[[ DATASET EXCERPTS, beginning ]]
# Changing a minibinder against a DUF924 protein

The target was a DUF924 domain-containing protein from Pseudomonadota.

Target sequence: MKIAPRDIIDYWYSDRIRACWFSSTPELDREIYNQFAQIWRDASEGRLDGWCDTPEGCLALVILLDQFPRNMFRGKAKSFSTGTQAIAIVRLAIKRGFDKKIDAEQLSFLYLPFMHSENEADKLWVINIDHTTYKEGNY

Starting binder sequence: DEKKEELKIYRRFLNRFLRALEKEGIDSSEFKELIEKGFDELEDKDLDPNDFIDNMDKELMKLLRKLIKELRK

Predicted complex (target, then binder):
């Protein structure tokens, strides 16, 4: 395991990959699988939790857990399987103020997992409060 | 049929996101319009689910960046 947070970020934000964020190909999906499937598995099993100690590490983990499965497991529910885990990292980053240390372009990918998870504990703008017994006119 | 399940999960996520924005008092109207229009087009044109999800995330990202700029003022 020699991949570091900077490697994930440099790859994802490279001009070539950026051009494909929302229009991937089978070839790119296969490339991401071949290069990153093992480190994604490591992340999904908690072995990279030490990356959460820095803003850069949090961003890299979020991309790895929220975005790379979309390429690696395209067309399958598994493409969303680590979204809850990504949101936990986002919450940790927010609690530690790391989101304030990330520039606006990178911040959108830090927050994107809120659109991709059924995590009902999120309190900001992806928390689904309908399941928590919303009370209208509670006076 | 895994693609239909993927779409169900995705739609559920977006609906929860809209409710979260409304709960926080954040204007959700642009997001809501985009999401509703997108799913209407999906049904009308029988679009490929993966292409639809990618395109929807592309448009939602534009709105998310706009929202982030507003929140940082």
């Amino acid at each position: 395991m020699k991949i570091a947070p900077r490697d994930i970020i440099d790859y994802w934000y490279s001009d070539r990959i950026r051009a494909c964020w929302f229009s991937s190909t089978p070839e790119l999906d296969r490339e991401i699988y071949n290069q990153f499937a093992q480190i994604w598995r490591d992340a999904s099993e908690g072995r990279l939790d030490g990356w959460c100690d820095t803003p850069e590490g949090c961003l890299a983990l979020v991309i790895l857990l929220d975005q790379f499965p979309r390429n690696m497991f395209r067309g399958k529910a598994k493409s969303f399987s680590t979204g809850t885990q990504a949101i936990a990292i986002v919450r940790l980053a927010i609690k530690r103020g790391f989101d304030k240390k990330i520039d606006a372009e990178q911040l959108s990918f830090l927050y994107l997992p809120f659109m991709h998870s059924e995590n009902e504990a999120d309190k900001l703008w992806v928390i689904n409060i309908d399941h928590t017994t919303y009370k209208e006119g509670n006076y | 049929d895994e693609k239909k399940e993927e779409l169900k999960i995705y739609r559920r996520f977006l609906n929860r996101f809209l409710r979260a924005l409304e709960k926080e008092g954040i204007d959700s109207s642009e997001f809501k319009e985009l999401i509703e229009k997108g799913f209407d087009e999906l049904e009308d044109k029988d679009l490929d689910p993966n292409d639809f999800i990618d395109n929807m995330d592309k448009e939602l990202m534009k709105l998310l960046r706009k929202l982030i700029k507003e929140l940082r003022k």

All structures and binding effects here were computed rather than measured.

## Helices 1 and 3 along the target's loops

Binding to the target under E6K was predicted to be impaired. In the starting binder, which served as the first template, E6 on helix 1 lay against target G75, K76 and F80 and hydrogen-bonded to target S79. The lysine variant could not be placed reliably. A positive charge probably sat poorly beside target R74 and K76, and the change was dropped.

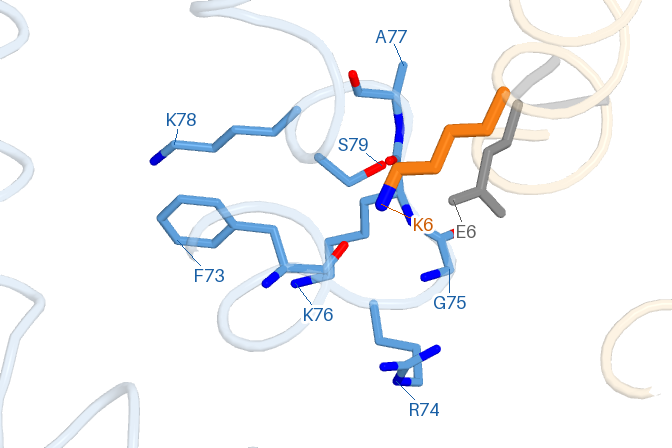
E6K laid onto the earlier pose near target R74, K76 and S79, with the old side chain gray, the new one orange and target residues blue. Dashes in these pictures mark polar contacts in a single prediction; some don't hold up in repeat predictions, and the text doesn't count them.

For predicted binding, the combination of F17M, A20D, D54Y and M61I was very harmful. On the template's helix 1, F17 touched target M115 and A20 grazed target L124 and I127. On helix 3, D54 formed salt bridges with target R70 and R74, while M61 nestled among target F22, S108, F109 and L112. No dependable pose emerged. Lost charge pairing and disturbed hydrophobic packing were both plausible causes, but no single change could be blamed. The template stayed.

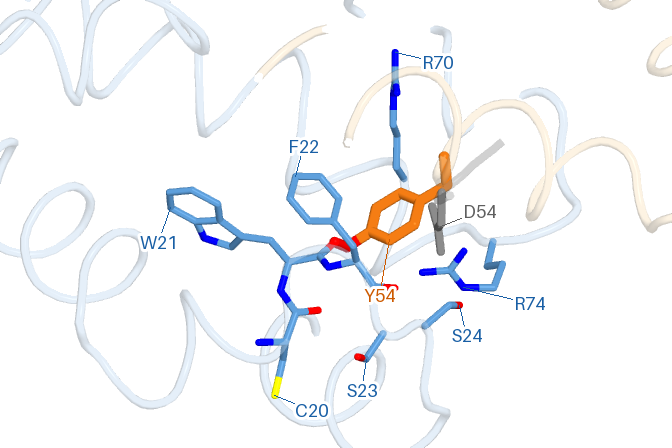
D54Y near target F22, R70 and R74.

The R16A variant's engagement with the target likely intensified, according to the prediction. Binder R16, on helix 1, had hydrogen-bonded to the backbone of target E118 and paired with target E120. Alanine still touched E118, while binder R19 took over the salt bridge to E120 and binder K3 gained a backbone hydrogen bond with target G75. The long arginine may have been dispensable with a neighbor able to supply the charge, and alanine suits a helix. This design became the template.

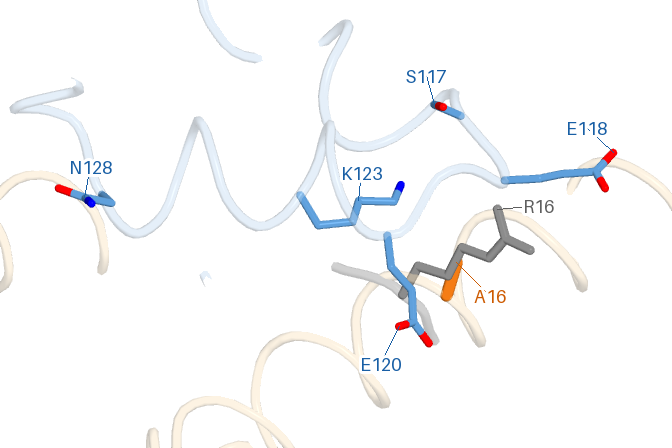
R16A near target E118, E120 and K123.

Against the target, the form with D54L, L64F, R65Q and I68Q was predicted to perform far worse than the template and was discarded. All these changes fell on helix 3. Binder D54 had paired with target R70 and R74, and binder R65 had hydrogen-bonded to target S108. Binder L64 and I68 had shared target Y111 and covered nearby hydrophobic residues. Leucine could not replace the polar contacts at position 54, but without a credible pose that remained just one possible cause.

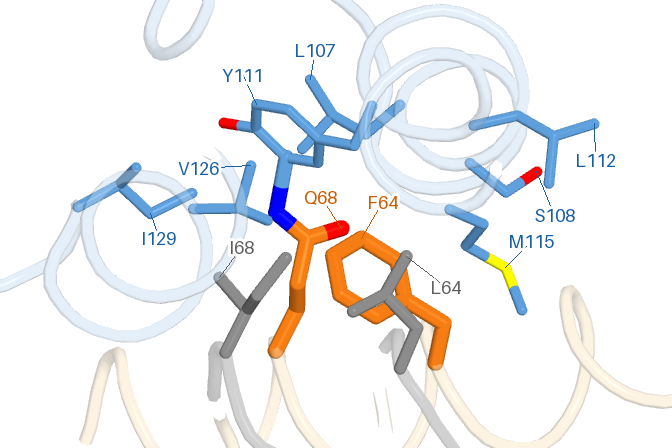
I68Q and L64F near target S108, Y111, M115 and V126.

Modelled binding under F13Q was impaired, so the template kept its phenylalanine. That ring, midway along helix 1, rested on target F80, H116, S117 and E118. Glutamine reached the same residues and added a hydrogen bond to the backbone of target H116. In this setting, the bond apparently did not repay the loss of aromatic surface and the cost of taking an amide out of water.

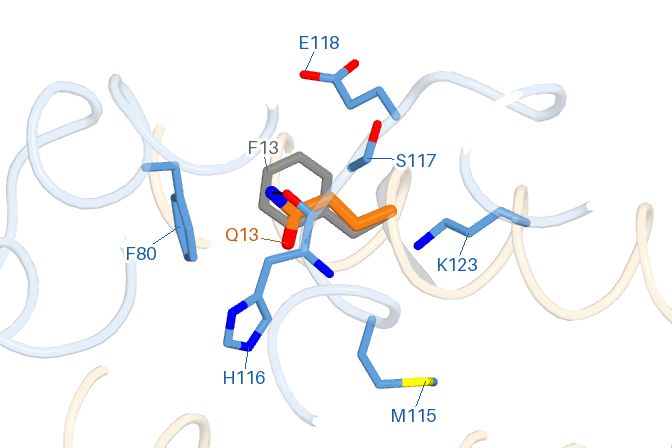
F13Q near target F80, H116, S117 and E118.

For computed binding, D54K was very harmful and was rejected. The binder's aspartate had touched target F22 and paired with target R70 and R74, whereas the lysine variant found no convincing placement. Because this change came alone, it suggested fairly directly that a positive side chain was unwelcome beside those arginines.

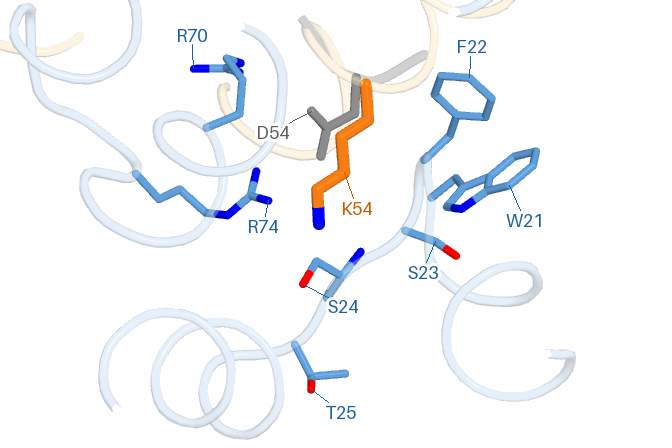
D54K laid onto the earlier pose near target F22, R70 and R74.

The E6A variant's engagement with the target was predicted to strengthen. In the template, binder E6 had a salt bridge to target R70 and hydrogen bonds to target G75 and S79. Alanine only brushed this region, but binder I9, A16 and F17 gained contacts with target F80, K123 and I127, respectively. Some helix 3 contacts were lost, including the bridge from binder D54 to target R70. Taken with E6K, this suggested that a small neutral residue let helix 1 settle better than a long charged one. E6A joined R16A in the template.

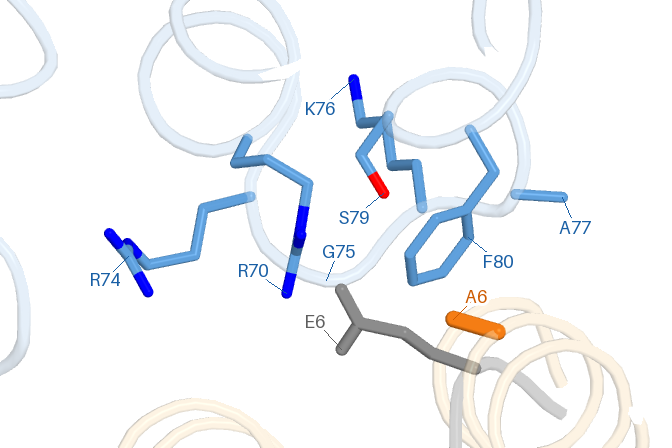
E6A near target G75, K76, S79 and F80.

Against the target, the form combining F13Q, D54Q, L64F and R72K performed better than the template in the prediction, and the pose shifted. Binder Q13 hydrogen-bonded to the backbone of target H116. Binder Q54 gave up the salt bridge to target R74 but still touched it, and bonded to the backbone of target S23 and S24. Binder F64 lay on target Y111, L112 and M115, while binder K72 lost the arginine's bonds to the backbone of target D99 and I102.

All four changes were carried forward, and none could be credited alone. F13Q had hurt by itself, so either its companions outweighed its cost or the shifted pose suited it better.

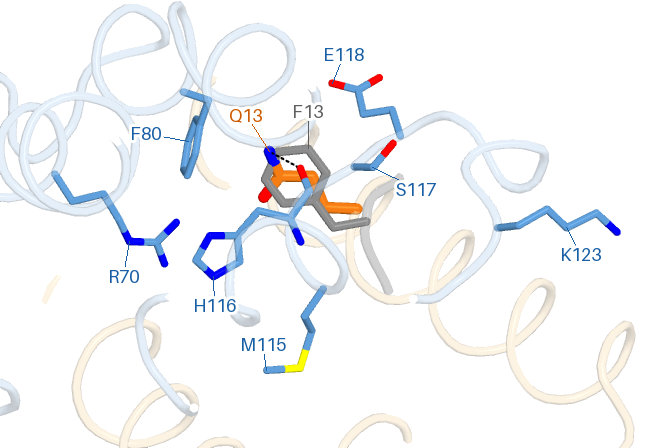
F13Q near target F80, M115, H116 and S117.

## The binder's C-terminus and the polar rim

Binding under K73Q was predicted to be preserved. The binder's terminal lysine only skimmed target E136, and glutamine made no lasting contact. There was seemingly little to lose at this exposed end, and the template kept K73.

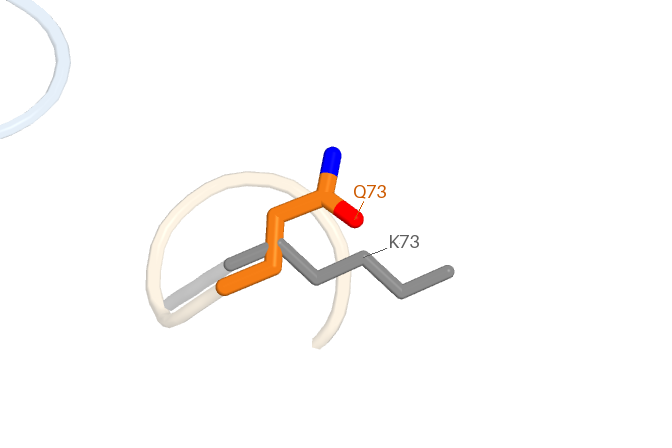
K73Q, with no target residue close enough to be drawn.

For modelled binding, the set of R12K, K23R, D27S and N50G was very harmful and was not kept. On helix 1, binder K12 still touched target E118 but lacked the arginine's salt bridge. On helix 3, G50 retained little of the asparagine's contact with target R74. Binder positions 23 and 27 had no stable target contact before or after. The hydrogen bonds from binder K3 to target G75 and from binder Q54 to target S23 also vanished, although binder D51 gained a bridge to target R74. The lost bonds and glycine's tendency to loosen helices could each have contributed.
[[ DATASET EXCERPTS, end ]]
PROMPT:
Looking through the records, copy out every line in which the word "earlier" is found.

OUTPUT FOR THIS EXERCISE:
E6K laid onto the earlier pose near target R74, K76 and S79, with the old side chain gray, the new one orange and target residues blue. Dashes in these pictures mark polar contacts in a single prediction; some don't hold up in repeat predictions, and the text doesn't count them.
D54K laid onto the earlier pose near target F22, R70 and R74.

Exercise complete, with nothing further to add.